Search the entries below for the word "predictions" and copy each line that has it.

#### Source data ####

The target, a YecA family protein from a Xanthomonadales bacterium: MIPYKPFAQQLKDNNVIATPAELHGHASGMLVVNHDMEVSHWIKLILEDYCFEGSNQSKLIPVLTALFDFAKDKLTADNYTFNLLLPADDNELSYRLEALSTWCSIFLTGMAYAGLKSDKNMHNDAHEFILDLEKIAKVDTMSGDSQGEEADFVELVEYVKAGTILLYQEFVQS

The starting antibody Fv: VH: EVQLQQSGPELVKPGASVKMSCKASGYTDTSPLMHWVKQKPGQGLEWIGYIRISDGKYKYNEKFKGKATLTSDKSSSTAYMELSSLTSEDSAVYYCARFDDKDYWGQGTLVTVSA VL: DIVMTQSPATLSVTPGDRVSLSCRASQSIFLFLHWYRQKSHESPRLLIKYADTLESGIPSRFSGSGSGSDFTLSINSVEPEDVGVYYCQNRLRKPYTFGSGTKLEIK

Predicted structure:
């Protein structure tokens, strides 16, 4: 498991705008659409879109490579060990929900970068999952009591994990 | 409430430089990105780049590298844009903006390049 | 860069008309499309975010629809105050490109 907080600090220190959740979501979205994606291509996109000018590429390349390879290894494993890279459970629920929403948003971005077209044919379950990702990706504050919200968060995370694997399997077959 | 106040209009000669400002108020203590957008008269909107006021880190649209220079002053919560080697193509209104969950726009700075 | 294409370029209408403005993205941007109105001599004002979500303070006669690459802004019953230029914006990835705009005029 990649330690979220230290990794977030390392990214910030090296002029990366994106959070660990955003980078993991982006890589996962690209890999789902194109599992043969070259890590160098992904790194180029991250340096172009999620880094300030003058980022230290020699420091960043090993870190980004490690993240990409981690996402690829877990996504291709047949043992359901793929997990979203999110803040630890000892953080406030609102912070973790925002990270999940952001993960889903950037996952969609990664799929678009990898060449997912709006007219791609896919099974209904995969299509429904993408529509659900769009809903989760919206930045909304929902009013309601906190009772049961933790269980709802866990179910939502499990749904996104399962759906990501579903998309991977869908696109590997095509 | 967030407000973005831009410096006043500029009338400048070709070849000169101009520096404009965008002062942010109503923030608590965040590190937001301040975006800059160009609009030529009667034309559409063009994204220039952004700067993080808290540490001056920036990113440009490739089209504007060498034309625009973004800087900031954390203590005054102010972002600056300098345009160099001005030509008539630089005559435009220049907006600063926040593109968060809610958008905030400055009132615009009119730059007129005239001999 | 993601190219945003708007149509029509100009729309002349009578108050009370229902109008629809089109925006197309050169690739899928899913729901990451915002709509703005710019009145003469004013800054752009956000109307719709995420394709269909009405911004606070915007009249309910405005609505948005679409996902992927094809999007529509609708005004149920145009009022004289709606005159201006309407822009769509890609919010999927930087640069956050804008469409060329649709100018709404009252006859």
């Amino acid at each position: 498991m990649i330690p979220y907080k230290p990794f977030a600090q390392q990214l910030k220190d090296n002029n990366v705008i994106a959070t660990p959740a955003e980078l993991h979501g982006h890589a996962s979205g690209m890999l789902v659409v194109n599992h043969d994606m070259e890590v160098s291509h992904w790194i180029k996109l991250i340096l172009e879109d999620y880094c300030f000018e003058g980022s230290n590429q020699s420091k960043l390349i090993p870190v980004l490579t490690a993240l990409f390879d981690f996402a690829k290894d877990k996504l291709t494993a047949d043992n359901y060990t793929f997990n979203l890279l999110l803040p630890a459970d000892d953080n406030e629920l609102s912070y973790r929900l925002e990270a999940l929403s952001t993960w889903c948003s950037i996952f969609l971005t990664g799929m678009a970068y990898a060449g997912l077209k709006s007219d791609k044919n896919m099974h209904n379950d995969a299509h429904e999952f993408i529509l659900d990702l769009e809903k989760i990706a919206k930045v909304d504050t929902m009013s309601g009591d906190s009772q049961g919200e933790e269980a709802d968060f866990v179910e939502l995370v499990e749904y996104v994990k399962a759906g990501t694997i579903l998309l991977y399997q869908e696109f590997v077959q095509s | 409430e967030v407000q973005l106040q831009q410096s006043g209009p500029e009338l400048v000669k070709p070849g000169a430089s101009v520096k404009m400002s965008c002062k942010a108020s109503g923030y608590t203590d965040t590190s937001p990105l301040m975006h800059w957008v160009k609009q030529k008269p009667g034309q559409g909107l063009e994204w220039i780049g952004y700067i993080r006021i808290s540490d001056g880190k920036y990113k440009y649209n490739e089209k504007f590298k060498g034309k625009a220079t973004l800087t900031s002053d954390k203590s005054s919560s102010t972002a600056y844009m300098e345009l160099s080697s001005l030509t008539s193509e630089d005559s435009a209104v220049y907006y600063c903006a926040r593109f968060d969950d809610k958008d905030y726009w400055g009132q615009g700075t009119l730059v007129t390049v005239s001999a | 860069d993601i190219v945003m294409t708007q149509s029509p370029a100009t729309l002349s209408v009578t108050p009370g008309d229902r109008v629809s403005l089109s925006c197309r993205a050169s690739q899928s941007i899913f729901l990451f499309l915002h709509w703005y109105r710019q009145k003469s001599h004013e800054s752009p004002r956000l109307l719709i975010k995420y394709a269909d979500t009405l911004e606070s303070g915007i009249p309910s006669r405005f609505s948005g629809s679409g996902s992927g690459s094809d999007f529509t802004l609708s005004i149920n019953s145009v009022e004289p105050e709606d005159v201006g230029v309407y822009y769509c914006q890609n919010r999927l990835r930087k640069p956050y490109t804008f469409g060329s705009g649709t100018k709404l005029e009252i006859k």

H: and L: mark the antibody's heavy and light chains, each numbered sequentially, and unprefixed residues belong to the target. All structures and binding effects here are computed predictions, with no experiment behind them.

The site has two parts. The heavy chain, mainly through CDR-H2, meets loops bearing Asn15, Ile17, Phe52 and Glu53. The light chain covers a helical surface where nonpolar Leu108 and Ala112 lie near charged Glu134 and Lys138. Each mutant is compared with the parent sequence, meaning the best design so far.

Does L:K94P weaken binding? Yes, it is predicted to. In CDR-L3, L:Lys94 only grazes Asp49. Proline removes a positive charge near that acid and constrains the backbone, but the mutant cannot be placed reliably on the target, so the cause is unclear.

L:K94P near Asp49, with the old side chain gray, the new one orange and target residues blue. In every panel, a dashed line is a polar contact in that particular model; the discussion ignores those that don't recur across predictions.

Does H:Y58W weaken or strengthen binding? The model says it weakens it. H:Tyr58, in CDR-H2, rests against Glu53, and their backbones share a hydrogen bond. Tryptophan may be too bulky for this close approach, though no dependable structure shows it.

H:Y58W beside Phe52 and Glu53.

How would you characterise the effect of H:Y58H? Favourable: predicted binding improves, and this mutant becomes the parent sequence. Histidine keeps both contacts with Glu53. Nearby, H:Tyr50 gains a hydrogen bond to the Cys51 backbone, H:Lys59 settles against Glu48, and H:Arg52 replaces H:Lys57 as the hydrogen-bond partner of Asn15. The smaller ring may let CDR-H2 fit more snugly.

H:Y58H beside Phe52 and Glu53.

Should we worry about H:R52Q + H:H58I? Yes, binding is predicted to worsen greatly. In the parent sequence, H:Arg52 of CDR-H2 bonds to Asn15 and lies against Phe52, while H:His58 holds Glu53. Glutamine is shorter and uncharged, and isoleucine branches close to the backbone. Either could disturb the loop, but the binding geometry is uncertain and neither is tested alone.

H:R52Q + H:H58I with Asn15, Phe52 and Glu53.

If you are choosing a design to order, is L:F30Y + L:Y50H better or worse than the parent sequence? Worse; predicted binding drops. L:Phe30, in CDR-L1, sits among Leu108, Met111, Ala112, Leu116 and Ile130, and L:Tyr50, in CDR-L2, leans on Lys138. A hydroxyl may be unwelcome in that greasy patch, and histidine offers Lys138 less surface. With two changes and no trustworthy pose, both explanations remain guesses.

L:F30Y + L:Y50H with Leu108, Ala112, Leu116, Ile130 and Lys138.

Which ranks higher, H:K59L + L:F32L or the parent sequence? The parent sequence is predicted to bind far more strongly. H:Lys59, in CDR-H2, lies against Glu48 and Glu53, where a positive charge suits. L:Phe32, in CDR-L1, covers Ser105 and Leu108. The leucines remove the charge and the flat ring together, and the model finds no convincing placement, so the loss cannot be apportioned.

####

## Task response
H: and L: mark the antibody's heavy and light chains, each numbered sequentially, and unprefixed residues belong to the target. All structures and binding effects here are computed predictions, with no experiment behind them.
L:K94P near Asp49, with the old side chain gray, the new one orange and target residues blue. In every panel, a dashed line is a polar contact in that particular model; the discussion ignores those that don't recur across predictions.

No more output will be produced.